E parla della necessità di cambiare paradigma: “Da noi, almeno nella scuola secondaria, prima si studia la disciplina e poi solo in una seconda fase si studia la metodologia didattica e la pratica del tirocinio,” ma è un modello sequenziale che andrebbe sostituito con un modello parallelo, afferma Andrea Gavosto e spiega: “Io studio la disciplina e intanto entro nelle aule per verificare se sono portato per il mestiere dell’insegnante,” questo sarebbe il modello efficace su cui muoversi, per essere certi che i futuri insegnanti possano scoprire in tempo la propria vocazione o al contrario la propria mancanza di vocazione.

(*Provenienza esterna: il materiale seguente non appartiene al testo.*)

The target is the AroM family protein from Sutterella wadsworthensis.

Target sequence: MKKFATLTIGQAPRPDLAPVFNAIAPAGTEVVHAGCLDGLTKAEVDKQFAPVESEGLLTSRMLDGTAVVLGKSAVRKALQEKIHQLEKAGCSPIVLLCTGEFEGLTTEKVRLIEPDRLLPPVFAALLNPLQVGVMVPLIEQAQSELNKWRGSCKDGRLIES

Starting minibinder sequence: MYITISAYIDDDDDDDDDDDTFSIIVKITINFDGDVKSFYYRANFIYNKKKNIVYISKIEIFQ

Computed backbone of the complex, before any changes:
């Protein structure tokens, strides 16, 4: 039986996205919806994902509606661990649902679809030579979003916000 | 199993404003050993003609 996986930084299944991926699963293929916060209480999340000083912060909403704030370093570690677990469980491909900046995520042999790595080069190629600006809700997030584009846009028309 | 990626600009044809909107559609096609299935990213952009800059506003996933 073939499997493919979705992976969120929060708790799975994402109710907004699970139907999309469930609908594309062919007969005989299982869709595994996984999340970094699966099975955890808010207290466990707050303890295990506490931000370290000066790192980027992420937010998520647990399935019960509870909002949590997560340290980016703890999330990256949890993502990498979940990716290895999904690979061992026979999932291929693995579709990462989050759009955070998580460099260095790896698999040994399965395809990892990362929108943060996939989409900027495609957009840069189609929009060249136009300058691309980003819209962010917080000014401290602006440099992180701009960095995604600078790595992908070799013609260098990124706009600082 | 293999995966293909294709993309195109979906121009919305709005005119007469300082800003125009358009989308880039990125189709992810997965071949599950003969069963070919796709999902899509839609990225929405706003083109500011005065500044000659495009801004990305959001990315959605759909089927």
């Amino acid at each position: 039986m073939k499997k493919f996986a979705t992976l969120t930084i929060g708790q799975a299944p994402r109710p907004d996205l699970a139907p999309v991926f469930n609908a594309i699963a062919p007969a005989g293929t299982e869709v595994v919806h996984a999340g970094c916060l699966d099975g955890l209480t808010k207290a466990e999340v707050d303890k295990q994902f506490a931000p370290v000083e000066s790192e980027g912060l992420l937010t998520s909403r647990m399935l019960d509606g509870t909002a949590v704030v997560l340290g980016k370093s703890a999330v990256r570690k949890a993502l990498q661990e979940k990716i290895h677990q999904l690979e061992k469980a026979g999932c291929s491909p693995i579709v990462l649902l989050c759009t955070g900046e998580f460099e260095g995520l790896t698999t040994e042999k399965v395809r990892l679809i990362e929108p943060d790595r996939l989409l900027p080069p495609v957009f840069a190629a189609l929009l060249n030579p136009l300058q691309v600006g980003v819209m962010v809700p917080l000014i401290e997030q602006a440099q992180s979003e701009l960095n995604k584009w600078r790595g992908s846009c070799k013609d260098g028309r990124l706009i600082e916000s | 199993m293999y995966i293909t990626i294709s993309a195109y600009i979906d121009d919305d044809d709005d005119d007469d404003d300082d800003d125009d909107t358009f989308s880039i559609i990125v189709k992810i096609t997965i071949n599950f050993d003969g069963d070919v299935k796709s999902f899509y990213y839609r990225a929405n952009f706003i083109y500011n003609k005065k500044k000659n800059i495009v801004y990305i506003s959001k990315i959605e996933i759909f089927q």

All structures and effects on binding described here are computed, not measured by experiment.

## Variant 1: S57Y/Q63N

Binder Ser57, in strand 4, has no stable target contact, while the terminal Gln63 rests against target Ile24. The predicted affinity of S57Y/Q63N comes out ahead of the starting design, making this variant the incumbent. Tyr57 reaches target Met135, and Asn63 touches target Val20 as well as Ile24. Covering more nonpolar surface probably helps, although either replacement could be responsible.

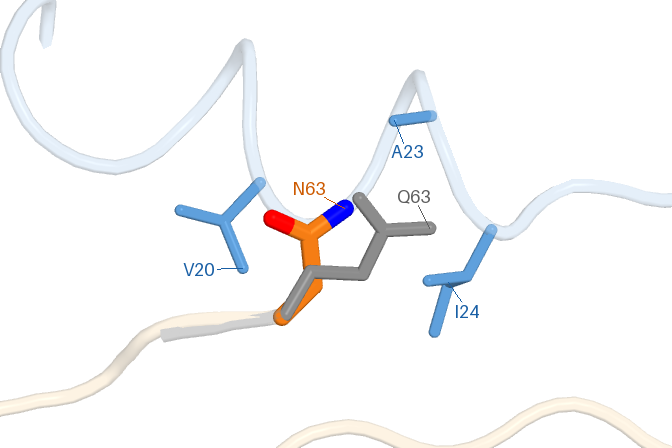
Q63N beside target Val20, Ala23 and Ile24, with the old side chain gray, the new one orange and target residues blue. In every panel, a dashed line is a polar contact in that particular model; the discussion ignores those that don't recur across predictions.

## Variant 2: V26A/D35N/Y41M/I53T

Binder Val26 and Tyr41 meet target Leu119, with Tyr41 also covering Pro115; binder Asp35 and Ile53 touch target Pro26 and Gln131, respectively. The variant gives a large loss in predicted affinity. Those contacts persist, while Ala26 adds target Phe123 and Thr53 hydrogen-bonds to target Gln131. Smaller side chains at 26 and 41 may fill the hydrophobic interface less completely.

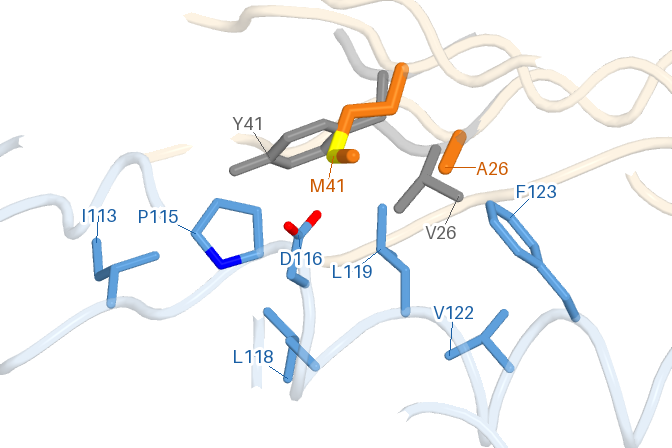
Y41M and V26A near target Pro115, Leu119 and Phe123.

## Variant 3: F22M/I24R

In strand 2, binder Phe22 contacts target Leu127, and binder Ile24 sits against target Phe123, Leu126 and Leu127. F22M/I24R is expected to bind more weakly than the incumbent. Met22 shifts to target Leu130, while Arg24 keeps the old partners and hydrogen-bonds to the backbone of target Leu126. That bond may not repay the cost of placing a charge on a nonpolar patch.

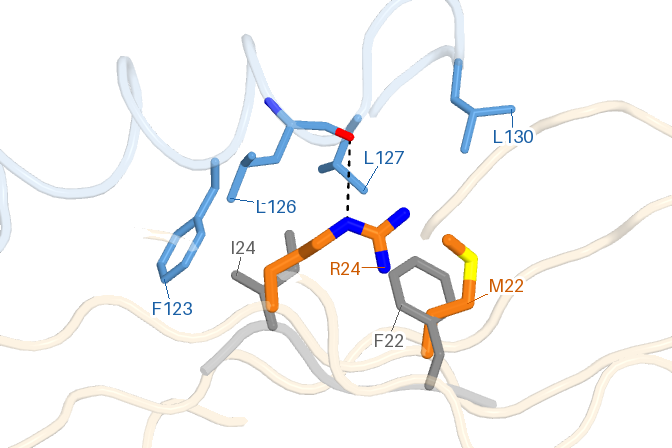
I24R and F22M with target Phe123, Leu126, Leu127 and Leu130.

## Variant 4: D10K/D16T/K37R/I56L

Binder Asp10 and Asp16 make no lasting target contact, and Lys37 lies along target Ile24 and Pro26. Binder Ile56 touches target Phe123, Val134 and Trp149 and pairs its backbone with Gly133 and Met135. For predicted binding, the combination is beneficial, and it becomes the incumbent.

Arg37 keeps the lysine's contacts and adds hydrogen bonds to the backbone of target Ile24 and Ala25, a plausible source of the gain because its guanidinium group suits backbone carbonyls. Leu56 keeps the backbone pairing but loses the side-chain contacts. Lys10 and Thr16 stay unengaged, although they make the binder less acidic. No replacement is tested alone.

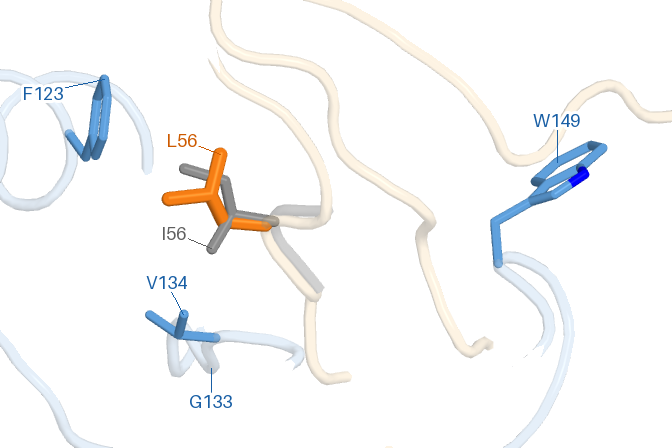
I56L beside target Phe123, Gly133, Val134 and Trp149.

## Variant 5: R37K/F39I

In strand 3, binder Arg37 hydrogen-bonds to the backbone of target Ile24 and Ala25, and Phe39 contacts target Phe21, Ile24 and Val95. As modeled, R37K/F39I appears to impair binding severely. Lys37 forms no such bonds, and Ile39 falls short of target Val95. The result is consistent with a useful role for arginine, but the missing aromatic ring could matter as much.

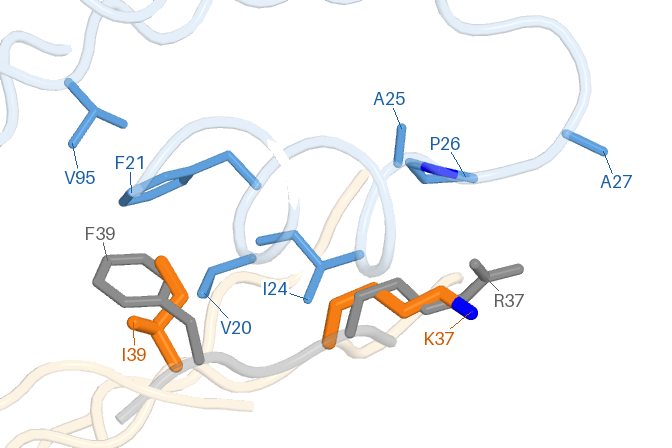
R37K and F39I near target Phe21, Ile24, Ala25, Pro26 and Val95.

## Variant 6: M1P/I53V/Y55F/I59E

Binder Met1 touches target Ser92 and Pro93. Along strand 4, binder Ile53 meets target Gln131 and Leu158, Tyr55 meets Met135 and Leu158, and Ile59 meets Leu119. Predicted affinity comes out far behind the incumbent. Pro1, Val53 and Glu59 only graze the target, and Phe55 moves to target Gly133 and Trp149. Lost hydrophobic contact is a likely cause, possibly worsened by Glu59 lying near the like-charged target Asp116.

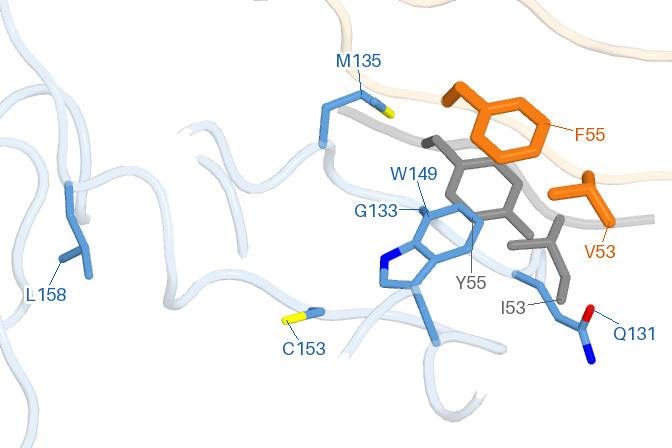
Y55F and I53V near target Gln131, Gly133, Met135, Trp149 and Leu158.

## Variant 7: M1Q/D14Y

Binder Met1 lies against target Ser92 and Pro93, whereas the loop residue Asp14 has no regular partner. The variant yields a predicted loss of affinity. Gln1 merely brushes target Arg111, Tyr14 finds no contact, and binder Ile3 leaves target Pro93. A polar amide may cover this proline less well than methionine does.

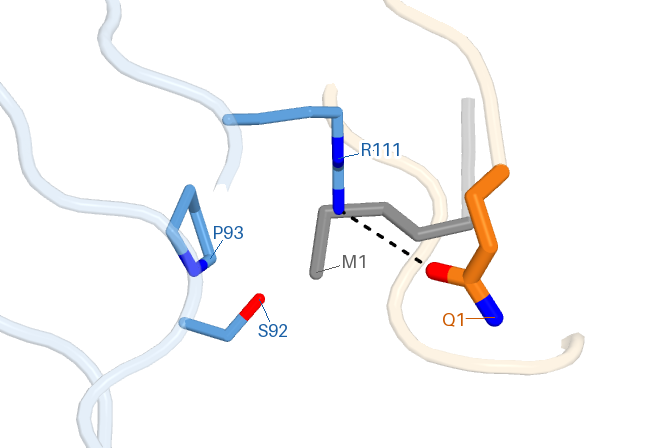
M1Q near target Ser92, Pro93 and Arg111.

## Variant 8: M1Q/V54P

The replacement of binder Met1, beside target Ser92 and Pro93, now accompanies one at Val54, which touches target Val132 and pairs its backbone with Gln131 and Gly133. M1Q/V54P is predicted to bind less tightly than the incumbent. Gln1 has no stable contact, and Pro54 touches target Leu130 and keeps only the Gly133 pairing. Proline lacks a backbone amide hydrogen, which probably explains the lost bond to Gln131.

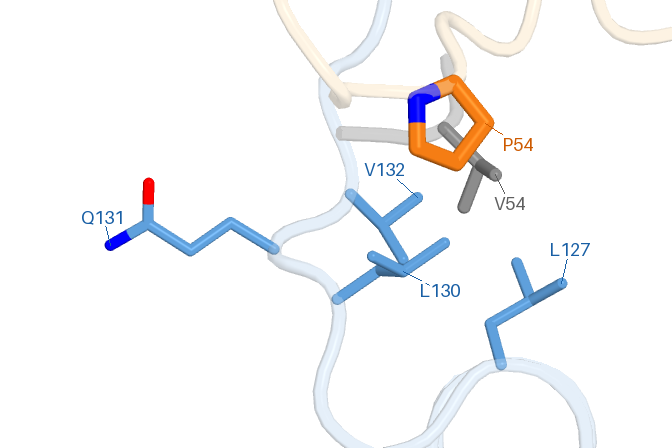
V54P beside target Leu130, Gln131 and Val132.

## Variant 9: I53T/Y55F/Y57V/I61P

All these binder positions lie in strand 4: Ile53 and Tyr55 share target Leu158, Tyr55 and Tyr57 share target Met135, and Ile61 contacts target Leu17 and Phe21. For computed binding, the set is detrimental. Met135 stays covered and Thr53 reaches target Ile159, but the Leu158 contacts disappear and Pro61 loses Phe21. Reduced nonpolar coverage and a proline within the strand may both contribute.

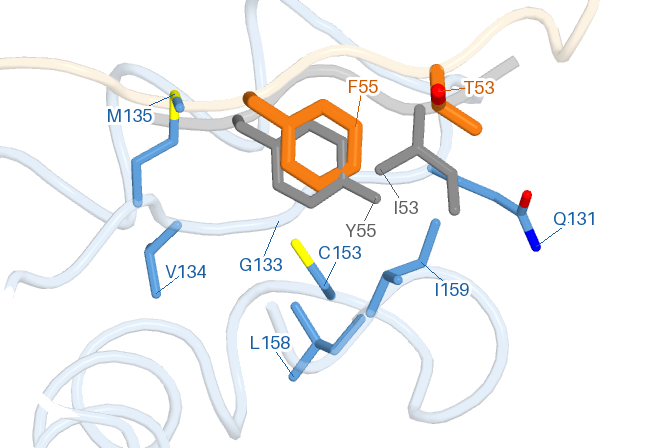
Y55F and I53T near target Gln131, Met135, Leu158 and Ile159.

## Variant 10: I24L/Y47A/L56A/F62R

Non a caso – aggiunge – “quello che i docenti dichiarano è che si sentono particolarmente formati sul disciplinare, ma sul fronte della didattica d’aula i docenti non si sentono sufficientemente preparati”.

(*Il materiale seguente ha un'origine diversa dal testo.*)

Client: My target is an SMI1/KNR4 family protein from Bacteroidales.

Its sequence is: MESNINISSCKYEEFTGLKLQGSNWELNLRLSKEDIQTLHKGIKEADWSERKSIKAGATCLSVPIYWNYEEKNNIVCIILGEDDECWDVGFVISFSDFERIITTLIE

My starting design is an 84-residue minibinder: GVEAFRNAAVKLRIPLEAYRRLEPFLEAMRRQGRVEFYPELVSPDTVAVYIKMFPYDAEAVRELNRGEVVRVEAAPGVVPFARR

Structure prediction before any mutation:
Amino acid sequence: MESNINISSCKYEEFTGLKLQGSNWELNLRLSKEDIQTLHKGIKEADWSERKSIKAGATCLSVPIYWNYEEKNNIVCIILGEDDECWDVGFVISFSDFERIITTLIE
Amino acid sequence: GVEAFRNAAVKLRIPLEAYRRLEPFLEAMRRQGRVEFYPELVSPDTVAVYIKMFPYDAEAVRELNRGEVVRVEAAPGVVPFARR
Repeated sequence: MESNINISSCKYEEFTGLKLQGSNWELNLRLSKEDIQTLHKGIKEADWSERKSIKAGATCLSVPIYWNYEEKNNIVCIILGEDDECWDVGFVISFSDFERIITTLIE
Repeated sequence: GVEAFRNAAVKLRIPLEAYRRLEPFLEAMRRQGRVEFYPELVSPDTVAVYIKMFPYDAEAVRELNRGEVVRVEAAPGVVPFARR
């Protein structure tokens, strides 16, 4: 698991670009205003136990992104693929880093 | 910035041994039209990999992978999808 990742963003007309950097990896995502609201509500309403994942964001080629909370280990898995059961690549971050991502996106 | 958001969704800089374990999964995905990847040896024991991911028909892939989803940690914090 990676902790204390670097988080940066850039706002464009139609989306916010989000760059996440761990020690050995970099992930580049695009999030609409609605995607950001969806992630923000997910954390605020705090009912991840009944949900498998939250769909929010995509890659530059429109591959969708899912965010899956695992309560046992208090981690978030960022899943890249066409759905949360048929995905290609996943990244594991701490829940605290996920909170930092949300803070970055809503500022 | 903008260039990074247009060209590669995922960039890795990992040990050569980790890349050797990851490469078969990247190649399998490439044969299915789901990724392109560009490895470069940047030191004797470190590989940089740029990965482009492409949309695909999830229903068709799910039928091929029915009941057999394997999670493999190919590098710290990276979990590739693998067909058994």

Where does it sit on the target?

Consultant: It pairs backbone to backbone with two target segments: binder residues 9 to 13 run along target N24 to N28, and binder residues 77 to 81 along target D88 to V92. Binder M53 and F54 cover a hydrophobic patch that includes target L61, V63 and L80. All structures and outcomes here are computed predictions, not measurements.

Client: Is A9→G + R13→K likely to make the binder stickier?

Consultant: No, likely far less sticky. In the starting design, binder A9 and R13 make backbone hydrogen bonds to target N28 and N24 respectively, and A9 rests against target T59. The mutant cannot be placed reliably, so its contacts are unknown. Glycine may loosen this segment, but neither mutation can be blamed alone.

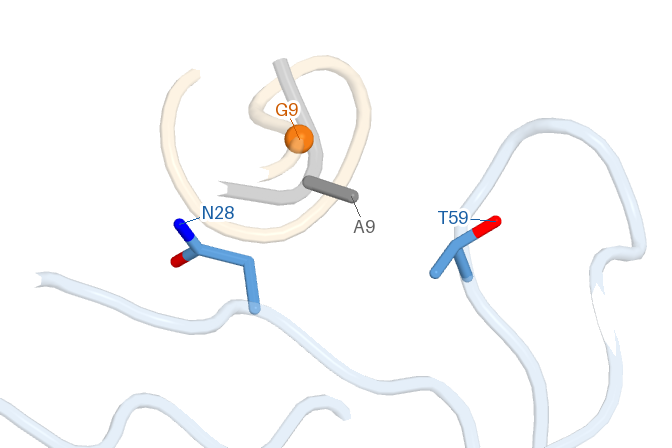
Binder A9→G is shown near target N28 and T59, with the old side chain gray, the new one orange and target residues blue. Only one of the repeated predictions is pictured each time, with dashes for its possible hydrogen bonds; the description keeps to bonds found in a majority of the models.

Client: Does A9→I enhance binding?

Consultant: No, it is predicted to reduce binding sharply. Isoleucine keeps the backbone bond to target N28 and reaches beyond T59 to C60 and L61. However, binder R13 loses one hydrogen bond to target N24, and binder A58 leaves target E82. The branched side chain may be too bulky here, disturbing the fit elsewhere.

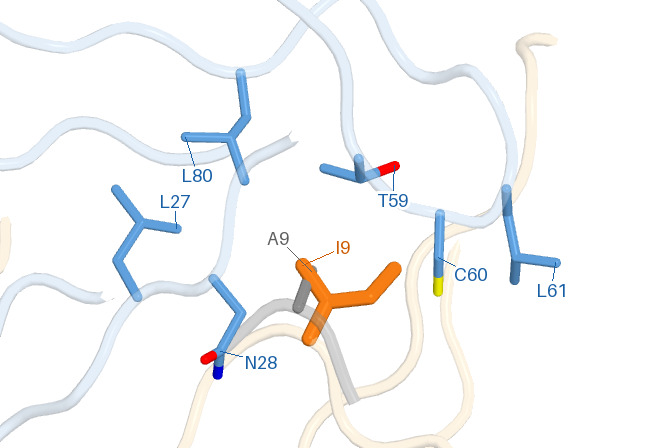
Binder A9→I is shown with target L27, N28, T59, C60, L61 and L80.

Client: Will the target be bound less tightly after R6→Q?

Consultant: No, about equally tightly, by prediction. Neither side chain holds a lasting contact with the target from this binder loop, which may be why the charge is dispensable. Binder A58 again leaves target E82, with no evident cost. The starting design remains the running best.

Ecco perché, secondo il presidente della Fondazione Agnelli, bisognerebbe partire dalla formazione iniziale, come primo tassello della riforma: “Se osserviamo il sistema di assunzione e formazione iniziale in Italia, rispetto agli altri Paesi, vediamo che in Italia non vi è nessuna verifica delle competenze didattiche dei docenti neoassunti e vi è un continuo ingresso nel sistema di docenti non abilitati. Peraltro l’esaurimento del doppio canale porta ad avere numeri enormi di cattedre non coperte ma nel contempo anche un alto numero di precari: un mismatch sia geografico che disciplinare,” avverte Andrea Gavosto.
“La formazione iniziale è davvero delicata, sostiene il presidente della Fondazione Agnelli. Se garantiamo che la scuola attrae i migliori laureati nei vari campi, ecco che la qualità dell’Istruzione cresce, la partita va giocata sulla riforma della formazione iniziale“.